I have an old Aldi laptop floating around at home, it's my second machine (I have a desktop for home as well) and is currently used for photo editing when I am on trips. I have a ThinkPad issued from work (so don't really need the Aldi laptop for work).

Specs of the laptop are as followed:
Core i5-3317U with HD 4000
16GB DDR3-1600
500GB Harddisk
8GB mSATA SSD (running as cache)
Optical drive / Secondary battery

I am currently thinking of upgrading the Aldi laptop to make it a bit more responsive and am considering putting in some solid state storage on it. Currently, these are some of the upgrades that I can do with the parts that I already have (bought the 850Evo, Kingston and the OCZ during EOFY from eBay, the Toshiba is a second hand item I salvaged from a work device.):

  1. 256GB Toshiba mSATA + 480GB Kingston UV400 SATA
  2. 500GB 850 Evo mSATA + 480GB Kingston UV400 SATA
  3. 1TB Trion 100 SATA
  4. 256GB Toshiba mSATA + 480GB Kingston UV400 SATA
  5. 256GB Toshiba mSATA + 1TB Trion 100 SATA
  6. 500GB 850Evo mSATA + 1TB Trion 100 SATA

Mind you, I will also be building a NUC next week which is mSATA only. The NUC will be accessing data mostly from my NAS so storage capacity of it isn't going to be a big concern. The mSATA drive left will then be used for the NUC.

At the moment, I am leaning towards options 4 and 5 but I am not sure if a 256GB system drive would be sufficient to run LightRoom and Photoshop (my libraries can get quite big depending on the length of the trip).

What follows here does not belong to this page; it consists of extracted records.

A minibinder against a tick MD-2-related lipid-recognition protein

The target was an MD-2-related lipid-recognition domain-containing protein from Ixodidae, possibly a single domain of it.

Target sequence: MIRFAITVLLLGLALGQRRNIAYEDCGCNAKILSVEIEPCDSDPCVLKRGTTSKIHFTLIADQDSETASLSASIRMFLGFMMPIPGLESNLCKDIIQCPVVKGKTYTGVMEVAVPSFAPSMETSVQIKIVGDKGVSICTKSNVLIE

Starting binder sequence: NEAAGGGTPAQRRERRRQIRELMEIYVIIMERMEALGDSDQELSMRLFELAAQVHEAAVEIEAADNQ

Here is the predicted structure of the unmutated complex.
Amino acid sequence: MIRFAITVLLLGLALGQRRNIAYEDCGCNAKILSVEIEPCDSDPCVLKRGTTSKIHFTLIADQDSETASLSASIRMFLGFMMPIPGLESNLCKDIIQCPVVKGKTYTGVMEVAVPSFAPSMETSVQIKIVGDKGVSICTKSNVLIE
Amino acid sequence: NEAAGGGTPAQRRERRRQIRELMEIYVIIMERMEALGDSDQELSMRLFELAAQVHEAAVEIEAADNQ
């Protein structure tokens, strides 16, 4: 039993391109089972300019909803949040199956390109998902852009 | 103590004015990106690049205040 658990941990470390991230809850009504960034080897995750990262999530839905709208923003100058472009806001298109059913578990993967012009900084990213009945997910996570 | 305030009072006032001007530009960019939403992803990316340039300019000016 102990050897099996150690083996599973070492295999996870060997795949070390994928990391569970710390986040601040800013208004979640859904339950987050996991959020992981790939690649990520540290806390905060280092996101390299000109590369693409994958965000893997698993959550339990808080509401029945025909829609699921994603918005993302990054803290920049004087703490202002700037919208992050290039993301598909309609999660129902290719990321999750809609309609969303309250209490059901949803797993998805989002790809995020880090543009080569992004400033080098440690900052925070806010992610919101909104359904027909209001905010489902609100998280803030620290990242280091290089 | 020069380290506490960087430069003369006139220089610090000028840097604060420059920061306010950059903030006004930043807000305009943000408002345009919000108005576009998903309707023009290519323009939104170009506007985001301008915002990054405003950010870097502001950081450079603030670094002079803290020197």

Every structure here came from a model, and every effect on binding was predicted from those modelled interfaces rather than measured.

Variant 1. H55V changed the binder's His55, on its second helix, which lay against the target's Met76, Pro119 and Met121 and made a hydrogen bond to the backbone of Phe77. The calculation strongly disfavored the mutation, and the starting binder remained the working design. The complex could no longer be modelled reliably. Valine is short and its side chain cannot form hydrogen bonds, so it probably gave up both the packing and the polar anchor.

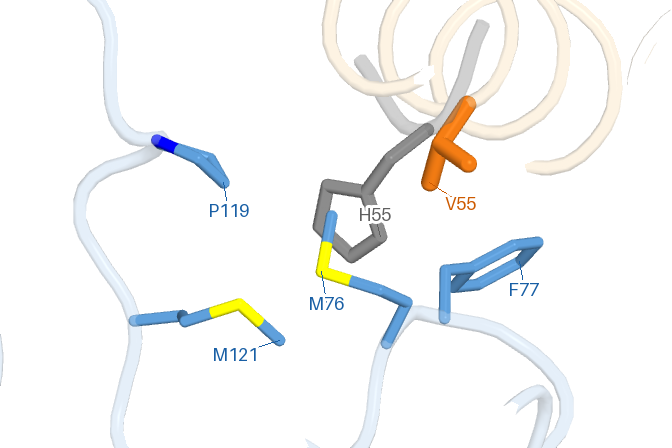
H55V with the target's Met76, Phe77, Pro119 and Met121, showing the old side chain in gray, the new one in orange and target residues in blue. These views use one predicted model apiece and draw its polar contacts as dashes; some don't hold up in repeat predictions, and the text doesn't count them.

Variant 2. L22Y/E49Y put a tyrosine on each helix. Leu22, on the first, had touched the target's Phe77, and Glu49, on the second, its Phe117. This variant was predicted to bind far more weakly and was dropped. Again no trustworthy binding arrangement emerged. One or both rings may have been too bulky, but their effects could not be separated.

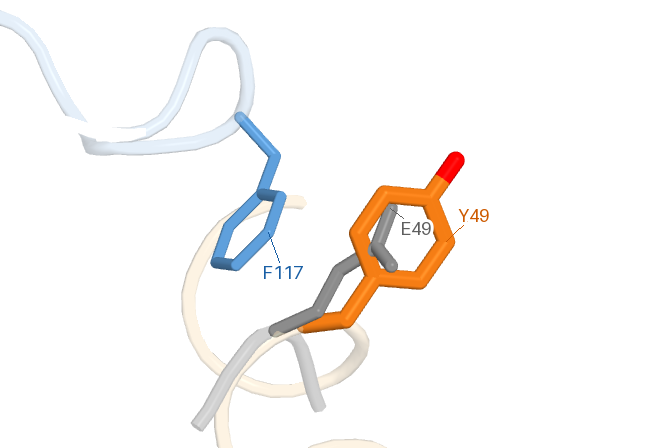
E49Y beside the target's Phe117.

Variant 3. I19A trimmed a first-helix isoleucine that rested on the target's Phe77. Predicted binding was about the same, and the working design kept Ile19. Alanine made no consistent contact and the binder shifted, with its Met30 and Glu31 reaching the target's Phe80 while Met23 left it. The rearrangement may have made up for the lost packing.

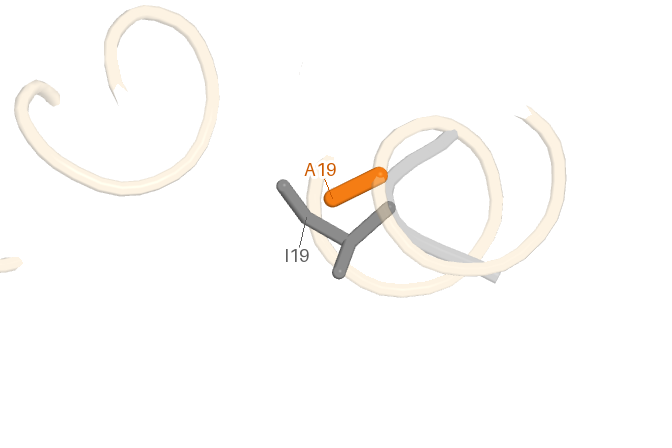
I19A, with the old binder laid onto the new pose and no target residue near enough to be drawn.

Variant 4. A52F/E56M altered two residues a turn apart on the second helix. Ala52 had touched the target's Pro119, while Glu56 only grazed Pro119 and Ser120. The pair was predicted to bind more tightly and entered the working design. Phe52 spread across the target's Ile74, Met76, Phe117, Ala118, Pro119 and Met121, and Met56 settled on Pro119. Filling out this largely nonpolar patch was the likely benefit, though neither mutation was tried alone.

What would you guys do if you are in my shoes?

Comments

  • Well it sounds like 256GB might not be enough so the fastest 500GB option I guess? Or the 1TB Trion unless it's stupidly slow.

    EVO.

    That's actually a pretty decent spec laptop, it's just a spinning disk means everything is sitting there doing nothing a lot of the time :D

  • Difficult to say what size, as it depends on what size are your photo files, and how many you want to store. Another option: why not have a small, external USB 3.0 drive to store photos you finished, or you want to work with later? Really large capacity external drives are small, do not need extra power brick, and are cheap (and of course relatively slow, but it is OK for archiving). One thing you may or may not be aware: to optimise speed and life of any SSD it should ideally be half empty. One of the best sites to check: http://www.thessdreview.com (in my personal experience EVO 850 is excellent). And, to state the obvious: make sure a drive you want to buy is compatible with the laptop.

  • -1

    get whatever there's a bargain for.

    • The OP asks: "What size SSD". You have not contributed anything.